> [Task statement]
Your task is to write out exactly the lines of the listing below, from the first down to the line that holds "Starting binder, 82".
== Segment start ==
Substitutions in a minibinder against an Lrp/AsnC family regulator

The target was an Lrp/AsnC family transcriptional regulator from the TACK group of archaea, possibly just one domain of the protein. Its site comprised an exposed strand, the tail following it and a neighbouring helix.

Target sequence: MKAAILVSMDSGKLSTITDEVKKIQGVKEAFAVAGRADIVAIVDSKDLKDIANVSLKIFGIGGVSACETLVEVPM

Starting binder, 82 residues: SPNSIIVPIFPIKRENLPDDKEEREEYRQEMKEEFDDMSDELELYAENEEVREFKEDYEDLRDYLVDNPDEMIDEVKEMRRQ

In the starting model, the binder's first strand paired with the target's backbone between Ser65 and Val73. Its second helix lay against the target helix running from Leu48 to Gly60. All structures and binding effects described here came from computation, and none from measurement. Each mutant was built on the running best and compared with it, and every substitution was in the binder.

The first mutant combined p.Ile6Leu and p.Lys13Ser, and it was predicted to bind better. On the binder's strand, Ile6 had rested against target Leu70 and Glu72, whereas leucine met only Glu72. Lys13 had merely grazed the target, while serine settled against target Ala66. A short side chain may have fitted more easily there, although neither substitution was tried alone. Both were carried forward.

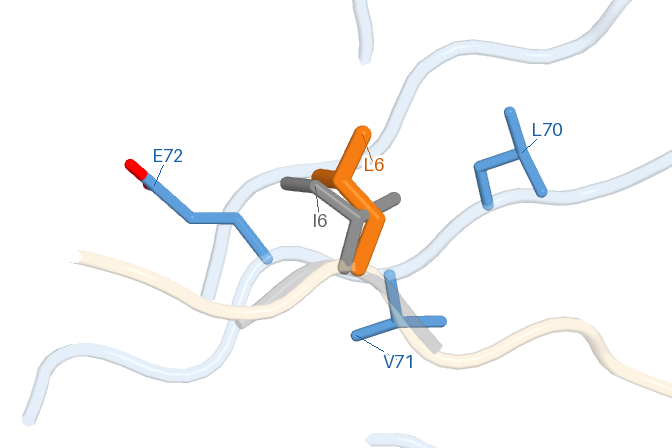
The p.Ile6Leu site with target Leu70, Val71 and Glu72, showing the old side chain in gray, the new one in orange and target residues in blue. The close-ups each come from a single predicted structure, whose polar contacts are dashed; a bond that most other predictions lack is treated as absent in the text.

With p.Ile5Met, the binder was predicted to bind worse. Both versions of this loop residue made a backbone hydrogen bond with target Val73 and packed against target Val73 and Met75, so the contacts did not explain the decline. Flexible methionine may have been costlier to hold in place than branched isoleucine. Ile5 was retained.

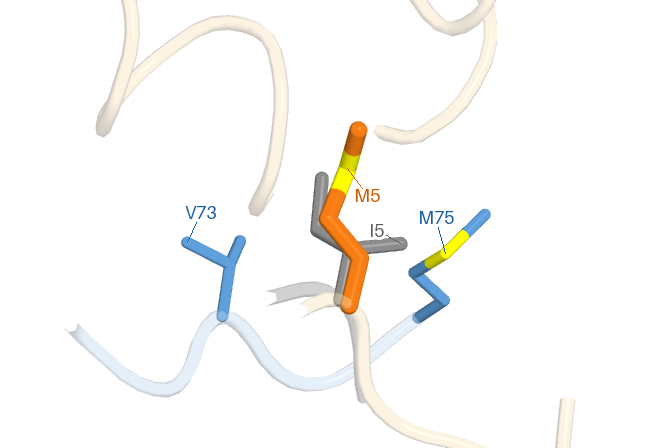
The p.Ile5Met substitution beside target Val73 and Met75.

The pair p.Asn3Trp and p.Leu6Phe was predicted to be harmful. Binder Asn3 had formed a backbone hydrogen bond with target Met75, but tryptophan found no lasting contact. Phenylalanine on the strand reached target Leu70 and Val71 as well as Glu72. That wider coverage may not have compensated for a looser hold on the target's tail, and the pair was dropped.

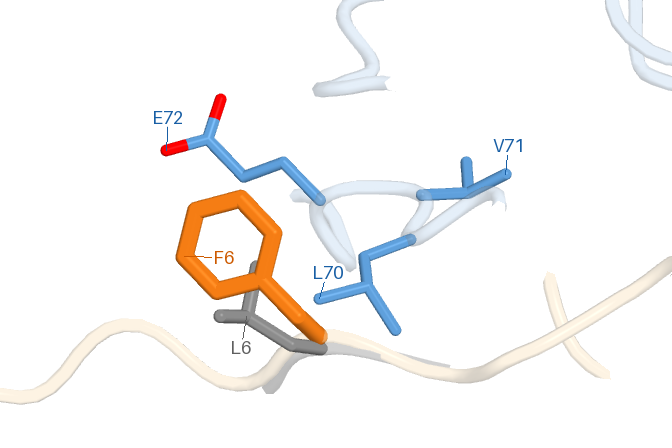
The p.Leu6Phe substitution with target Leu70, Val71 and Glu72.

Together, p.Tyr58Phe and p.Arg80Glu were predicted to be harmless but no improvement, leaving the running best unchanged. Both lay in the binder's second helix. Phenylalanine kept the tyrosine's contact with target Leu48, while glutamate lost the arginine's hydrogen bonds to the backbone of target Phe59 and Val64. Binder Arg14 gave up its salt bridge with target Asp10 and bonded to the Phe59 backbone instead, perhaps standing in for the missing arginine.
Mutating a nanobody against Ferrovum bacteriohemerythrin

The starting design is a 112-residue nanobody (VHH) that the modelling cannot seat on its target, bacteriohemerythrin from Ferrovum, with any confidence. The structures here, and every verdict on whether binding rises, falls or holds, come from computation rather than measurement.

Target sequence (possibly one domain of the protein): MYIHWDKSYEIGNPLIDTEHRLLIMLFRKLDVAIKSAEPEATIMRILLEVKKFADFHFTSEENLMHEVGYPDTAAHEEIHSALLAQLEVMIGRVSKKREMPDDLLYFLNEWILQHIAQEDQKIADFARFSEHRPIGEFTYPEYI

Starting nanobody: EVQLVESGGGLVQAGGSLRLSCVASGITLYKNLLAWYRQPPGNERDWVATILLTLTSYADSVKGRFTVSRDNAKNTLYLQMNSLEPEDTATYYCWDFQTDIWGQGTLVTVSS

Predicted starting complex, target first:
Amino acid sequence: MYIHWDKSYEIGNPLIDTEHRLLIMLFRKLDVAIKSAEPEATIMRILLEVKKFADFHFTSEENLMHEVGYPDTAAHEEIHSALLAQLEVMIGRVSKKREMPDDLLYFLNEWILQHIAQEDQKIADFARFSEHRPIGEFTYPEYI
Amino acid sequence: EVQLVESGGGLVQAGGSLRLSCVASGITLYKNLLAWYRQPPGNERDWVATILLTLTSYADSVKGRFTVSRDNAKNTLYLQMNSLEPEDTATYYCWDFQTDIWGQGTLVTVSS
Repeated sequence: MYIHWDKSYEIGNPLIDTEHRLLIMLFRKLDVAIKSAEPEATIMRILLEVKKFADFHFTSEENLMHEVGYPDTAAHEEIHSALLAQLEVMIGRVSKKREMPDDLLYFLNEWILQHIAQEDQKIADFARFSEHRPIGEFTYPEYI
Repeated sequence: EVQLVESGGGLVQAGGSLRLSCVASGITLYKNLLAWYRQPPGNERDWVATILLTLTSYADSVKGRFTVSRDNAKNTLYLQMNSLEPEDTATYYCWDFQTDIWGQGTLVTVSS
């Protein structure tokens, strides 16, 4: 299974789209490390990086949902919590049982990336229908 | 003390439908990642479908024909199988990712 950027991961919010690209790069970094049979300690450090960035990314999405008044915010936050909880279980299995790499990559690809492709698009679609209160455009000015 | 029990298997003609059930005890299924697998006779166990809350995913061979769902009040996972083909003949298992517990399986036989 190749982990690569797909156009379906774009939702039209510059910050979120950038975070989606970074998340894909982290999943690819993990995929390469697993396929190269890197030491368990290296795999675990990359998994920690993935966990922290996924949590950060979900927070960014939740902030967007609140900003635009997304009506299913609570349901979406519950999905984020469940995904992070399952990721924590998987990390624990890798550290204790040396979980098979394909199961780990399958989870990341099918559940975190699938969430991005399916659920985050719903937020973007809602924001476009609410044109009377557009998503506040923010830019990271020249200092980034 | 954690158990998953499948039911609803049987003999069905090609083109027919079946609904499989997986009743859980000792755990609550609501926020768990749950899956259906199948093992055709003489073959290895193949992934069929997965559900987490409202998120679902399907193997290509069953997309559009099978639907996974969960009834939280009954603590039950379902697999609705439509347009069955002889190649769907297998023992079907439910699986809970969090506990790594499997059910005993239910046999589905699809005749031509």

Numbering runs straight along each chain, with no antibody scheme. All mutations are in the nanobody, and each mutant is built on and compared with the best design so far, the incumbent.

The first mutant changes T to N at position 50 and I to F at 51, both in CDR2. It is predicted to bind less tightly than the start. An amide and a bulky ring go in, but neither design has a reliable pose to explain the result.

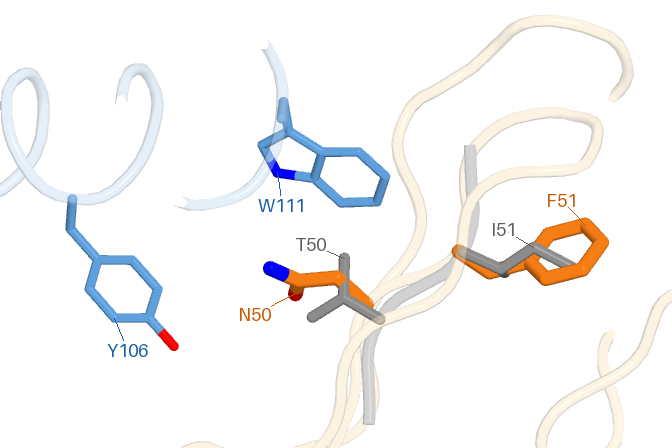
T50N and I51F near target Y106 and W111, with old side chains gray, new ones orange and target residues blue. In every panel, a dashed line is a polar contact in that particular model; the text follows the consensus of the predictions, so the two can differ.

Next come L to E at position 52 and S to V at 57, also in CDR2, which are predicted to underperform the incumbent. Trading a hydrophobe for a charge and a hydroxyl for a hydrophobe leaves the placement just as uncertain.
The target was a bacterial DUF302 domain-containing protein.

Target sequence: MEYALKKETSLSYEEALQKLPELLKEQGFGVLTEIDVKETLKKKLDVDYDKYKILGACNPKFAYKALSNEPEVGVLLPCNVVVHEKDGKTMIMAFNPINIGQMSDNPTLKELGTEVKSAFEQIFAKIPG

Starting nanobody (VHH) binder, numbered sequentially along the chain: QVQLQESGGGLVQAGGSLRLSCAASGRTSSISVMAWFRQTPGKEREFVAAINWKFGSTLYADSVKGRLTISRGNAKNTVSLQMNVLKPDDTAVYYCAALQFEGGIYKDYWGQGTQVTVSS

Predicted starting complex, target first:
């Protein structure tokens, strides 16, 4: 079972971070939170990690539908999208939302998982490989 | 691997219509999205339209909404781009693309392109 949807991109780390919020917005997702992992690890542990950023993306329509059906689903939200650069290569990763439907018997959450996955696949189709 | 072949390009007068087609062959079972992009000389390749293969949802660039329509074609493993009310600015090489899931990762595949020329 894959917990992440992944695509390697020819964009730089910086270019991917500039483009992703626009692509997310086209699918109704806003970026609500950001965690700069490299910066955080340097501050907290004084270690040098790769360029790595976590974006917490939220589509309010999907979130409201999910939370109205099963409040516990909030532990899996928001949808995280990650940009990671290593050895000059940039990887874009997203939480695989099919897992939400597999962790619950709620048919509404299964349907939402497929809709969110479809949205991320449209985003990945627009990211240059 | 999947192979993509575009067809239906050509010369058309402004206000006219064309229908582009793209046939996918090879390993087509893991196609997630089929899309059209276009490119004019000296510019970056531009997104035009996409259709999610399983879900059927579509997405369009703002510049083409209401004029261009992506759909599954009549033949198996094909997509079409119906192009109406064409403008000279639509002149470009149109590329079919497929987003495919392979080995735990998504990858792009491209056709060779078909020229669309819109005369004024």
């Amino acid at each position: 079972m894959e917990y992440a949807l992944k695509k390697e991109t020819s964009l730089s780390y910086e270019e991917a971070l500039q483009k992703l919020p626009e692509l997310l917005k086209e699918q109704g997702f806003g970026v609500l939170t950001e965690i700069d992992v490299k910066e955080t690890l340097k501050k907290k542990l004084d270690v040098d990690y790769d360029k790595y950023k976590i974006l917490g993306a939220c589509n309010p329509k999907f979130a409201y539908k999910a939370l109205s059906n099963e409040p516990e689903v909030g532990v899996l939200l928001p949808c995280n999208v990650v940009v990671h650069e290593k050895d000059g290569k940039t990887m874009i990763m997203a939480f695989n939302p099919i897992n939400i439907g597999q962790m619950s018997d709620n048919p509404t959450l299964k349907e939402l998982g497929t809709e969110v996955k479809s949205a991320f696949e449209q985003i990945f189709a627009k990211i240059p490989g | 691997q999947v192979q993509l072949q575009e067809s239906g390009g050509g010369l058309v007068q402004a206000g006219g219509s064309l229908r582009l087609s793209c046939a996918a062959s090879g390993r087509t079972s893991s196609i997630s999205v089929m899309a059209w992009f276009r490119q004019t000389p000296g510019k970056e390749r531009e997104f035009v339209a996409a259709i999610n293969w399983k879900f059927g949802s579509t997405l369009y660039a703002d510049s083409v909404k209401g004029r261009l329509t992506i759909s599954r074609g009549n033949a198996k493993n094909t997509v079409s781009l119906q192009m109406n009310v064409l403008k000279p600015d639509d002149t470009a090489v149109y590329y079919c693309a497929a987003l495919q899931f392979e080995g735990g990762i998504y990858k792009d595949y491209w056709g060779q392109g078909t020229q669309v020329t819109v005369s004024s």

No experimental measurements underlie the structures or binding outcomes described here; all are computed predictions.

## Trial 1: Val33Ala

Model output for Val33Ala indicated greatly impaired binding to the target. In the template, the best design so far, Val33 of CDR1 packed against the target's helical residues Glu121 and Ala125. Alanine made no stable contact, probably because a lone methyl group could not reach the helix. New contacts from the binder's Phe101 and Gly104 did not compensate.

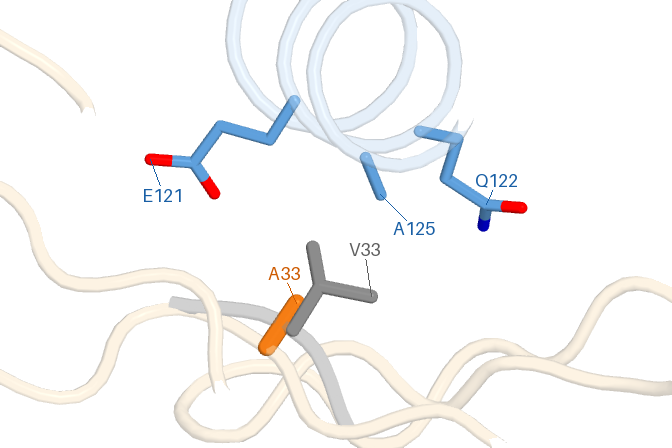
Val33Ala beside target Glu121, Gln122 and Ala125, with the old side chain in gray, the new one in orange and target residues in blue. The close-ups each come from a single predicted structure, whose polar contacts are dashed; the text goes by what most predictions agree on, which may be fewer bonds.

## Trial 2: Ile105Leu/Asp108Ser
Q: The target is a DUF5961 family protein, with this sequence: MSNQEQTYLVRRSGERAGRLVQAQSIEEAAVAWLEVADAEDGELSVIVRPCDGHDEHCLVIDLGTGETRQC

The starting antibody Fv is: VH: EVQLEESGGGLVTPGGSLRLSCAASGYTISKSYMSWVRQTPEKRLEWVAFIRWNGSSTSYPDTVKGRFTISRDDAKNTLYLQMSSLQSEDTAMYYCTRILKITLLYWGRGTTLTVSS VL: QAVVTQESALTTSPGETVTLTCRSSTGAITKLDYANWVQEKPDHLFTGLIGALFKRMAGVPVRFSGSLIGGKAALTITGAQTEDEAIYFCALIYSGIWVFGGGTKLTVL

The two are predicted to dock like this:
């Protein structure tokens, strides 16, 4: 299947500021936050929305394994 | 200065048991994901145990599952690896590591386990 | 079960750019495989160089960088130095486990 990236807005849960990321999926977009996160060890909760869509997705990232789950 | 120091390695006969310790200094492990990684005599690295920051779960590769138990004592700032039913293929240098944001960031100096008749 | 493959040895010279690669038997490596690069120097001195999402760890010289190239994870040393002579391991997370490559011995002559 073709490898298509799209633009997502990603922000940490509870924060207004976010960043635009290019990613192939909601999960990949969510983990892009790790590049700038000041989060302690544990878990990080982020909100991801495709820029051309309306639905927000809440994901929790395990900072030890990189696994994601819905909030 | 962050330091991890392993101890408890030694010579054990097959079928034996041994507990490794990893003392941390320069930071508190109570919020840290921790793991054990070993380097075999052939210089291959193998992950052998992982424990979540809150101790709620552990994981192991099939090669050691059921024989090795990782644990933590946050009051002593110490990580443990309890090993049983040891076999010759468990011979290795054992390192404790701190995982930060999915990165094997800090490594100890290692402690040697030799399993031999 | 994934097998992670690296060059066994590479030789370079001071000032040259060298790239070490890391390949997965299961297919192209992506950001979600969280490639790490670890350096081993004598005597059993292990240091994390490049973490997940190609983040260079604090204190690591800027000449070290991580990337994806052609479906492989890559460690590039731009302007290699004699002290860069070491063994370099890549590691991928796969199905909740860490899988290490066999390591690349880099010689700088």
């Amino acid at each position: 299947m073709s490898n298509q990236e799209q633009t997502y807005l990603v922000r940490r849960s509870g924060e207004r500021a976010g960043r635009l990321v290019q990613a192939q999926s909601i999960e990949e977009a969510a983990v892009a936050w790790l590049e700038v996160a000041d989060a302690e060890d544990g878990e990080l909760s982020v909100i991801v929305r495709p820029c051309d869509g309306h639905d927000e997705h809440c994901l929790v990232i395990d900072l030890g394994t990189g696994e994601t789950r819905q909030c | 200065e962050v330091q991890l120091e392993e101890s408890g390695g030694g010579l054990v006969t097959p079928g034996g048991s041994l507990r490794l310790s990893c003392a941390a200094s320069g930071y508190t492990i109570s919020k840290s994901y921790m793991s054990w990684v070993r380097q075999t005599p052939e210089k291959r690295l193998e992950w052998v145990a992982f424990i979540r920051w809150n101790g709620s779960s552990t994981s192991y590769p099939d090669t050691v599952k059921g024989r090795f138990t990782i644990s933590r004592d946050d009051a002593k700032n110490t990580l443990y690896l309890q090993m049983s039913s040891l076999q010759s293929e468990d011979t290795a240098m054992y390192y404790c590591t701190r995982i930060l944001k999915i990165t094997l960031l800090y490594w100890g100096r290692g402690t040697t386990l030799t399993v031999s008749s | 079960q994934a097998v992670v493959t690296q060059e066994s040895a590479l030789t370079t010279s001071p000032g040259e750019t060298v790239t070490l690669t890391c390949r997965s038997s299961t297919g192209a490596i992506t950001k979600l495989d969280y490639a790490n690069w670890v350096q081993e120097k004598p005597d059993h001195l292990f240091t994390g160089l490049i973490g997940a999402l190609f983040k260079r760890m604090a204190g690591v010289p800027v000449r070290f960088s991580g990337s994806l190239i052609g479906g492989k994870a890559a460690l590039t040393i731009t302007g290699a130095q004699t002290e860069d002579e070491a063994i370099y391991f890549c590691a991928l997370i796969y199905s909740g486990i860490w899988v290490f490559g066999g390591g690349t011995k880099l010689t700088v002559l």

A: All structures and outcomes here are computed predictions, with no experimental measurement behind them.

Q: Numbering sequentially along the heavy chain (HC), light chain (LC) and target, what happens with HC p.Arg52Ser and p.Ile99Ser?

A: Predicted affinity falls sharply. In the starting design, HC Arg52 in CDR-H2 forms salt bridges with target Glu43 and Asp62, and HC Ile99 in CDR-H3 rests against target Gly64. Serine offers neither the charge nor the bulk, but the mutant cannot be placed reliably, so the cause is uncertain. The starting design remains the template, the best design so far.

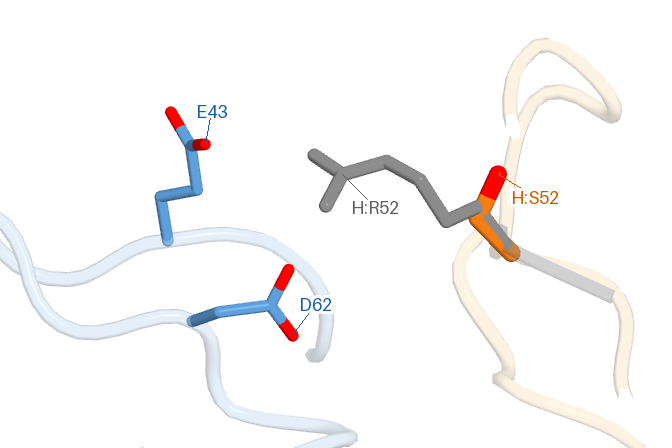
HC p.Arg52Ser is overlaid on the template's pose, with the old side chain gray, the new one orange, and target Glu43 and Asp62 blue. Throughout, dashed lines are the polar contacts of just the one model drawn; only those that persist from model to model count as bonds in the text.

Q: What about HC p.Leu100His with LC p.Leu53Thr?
== Segment end ==
> [Completed task]
Substitutions in a minibinder against an Lrp/AsnC family regulator

The target was an Lrp/AsnC family transcriptional regulator from the TACK group of archaea, possibly just one domain of the protein. Its site comprised an exposed strand, the tail following it and a neighbouring helix.

Target sequence: MKAAILVSMDSGKLSTITDEVKKIQGVKEAFAVAGRADIVAIVDSKDLKDIANVSLKIFGIGGVSACETLVEVPM

Starting binder, 82 residues: SPNSIIVPIFPIKRENLPDDKEEREEYRQEMKEEFDDMSDELELYAENEEVREFKEDYEDLRDYLVDNPDEMIDEVKEMRRQ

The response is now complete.